A detailed study of the dispersion, rheological and adsorption behaviors between multi-walled carbon nanotubes (MWNTs) and sodium carboxymethylcellulose (CMC) at different metal ions solutions were presented. The experimental results suggested that the chelation between metal ions and CMC governed the adsorption amount and adsorption conformation of CMC onto MWNTs, which had a great influence on the dispersion stability of MWNTs slurries. The MWNTs slurry with Fe2+ had smaller average size, lower viscosity and better stability, which led the slurry to evolving from shear-thinning fluid.

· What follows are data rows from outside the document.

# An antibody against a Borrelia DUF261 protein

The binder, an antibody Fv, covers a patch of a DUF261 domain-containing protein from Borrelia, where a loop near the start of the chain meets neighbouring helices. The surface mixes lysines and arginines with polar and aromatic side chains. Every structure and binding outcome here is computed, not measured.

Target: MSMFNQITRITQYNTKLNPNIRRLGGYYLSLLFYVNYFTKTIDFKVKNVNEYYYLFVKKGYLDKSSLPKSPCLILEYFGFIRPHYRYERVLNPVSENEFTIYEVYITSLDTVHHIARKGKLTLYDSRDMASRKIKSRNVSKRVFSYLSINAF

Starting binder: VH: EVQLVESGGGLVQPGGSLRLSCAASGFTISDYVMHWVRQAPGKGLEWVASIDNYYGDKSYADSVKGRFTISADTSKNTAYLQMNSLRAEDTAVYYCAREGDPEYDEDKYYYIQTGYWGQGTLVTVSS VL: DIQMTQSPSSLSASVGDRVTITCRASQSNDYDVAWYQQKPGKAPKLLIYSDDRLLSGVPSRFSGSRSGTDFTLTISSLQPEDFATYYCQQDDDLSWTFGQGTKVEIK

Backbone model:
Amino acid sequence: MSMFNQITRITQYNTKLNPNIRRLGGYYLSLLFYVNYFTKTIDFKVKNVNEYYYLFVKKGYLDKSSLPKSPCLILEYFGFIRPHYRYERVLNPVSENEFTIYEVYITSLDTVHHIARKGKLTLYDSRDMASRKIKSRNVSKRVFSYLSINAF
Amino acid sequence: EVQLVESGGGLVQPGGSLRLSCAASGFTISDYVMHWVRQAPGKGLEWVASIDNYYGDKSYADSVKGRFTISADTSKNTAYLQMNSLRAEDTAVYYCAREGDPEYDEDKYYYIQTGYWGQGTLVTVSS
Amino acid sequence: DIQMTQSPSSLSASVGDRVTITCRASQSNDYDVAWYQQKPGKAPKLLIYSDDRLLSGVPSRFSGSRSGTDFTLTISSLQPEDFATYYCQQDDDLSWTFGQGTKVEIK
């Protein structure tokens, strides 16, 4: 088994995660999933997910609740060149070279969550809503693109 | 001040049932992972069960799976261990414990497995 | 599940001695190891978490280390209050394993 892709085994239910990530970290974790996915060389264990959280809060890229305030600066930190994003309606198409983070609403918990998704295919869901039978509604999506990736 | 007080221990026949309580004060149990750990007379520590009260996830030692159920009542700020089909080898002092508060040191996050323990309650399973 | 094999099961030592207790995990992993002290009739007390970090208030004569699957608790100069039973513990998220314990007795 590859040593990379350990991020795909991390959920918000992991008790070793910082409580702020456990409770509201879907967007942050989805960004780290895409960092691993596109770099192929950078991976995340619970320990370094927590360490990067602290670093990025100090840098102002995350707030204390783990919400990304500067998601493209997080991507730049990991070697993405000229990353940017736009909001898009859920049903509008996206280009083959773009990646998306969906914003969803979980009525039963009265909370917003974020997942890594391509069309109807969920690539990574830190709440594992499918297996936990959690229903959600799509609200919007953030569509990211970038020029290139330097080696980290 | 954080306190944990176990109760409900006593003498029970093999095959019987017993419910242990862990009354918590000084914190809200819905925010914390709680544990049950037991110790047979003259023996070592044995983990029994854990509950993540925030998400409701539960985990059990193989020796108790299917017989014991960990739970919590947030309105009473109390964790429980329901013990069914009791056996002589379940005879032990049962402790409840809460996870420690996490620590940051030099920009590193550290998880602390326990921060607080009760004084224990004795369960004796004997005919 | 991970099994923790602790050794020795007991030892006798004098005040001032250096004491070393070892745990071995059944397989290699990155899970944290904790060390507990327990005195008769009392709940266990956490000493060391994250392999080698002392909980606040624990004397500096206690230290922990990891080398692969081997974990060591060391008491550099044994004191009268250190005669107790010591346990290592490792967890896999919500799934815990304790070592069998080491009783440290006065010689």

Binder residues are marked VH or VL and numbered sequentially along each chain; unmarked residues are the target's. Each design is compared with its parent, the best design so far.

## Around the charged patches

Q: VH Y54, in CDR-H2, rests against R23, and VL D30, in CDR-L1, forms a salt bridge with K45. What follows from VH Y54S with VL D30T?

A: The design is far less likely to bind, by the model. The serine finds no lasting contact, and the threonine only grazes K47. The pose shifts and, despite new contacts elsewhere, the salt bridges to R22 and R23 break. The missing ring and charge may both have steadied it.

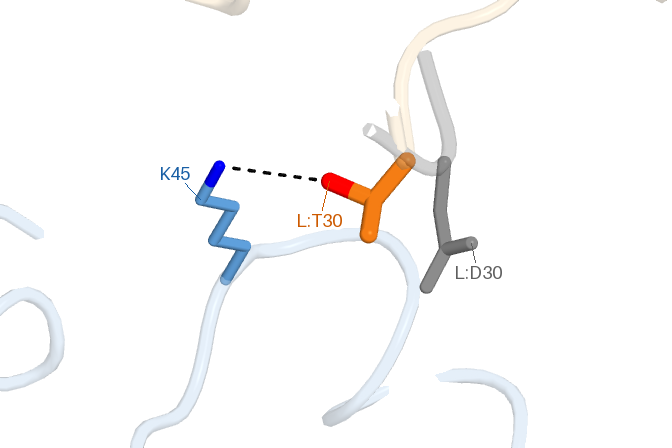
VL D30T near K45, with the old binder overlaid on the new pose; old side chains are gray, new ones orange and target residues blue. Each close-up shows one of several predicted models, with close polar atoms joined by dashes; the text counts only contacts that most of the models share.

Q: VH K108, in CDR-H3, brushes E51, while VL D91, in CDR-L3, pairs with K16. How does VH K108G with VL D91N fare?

It can be seen form UV adsorption experiment that the chelation between Fe3+ and CMC was stronger than that of other divalent ion. And the chelation increased with the increase of the radius of the divalent ion. Raman and Thermo-gravimetry (TGA) results showed that the adsorption amount of Fe3+ was lower, which provided a lower electrostatic repulsive force. In the slurry with divalent ions, adsorption amount of CMC onto MWNTs were higher in the order of Ni2+, Co2+ and Fe2+, providing higher repulsive force, larger zeta potential on MWNTs surface. That’s the reason why Fe2+ had better dispersion stability. The microstructures were measured by TEM. It was found that uniform CMC adsorption layers were formed on the surface of MWNTs with divalent ions. However, for the MWNTs with Fe3+, MWNTs were wrapped by CMC agglomerates, resulting in poor dispersion stability.